MATERIAL SHOWN START
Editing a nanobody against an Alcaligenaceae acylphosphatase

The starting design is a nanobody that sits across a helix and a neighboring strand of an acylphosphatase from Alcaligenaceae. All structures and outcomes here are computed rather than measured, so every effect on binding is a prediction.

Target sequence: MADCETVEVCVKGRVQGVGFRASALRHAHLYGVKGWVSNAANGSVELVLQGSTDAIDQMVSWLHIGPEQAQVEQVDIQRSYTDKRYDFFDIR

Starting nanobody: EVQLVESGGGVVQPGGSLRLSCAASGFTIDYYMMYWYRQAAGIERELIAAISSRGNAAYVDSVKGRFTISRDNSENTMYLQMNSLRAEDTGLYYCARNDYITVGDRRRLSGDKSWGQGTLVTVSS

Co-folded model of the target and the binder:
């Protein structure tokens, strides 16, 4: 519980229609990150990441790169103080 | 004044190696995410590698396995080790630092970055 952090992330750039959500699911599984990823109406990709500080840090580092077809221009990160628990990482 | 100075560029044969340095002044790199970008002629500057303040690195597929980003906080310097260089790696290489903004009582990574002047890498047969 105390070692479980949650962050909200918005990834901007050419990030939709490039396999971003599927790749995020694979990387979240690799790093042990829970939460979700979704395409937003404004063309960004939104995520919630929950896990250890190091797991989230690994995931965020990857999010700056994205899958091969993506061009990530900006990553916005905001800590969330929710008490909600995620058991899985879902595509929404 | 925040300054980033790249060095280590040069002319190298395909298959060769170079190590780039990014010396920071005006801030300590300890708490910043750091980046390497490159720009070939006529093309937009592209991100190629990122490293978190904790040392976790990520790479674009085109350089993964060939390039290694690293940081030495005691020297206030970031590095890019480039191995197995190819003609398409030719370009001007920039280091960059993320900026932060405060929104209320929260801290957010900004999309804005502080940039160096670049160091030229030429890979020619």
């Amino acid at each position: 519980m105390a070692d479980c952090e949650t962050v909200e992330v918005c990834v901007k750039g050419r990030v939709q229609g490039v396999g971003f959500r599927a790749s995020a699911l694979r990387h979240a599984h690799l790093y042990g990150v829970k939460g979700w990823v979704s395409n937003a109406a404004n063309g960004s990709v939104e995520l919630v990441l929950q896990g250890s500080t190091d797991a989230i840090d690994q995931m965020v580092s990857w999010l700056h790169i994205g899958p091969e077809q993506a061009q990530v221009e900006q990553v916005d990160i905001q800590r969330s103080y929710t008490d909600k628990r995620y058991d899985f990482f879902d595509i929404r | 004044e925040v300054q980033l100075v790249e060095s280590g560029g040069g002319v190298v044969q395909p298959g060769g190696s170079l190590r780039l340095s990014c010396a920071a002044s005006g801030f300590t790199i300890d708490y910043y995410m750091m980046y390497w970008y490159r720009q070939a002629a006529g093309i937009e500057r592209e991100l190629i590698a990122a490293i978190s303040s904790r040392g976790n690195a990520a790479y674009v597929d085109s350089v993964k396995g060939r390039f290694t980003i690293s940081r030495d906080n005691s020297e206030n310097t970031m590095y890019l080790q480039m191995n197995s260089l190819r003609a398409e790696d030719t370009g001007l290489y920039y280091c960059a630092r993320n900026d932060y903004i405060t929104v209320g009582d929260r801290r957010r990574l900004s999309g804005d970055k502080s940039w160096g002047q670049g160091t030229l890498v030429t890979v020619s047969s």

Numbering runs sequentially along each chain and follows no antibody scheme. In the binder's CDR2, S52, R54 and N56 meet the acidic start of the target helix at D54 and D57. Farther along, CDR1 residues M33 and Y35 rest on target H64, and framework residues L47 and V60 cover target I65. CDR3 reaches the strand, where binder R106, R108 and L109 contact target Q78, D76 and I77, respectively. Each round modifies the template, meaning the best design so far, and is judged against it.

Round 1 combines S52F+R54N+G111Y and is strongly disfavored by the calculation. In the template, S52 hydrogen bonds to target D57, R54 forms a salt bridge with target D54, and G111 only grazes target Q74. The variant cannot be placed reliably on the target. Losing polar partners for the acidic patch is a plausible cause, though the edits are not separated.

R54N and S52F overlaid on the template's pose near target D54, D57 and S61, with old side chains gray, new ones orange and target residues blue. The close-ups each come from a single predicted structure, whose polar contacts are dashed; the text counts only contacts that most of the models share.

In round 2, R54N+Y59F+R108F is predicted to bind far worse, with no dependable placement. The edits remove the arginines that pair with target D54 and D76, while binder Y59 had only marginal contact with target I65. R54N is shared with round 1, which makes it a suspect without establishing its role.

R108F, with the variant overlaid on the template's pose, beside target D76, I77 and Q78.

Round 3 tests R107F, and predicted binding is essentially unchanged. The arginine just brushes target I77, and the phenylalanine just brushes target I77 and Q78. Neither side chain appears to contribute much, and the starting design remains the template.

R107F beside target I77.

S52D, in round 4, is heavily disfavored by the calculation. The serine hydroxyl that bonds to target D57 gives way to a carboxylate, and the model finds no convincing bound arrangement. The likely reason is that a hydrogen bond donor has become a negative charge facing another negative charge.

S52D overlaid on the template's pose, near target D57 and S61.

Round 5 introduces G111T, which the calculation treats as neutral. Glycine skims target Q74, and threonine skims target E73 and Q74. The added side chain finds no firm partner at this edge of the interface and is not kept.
MATERIAL SHOWN END
#### TASK
How many lines in the entries hold the word "beside"? Only the number is wanted.

#### TASK ANSWER
2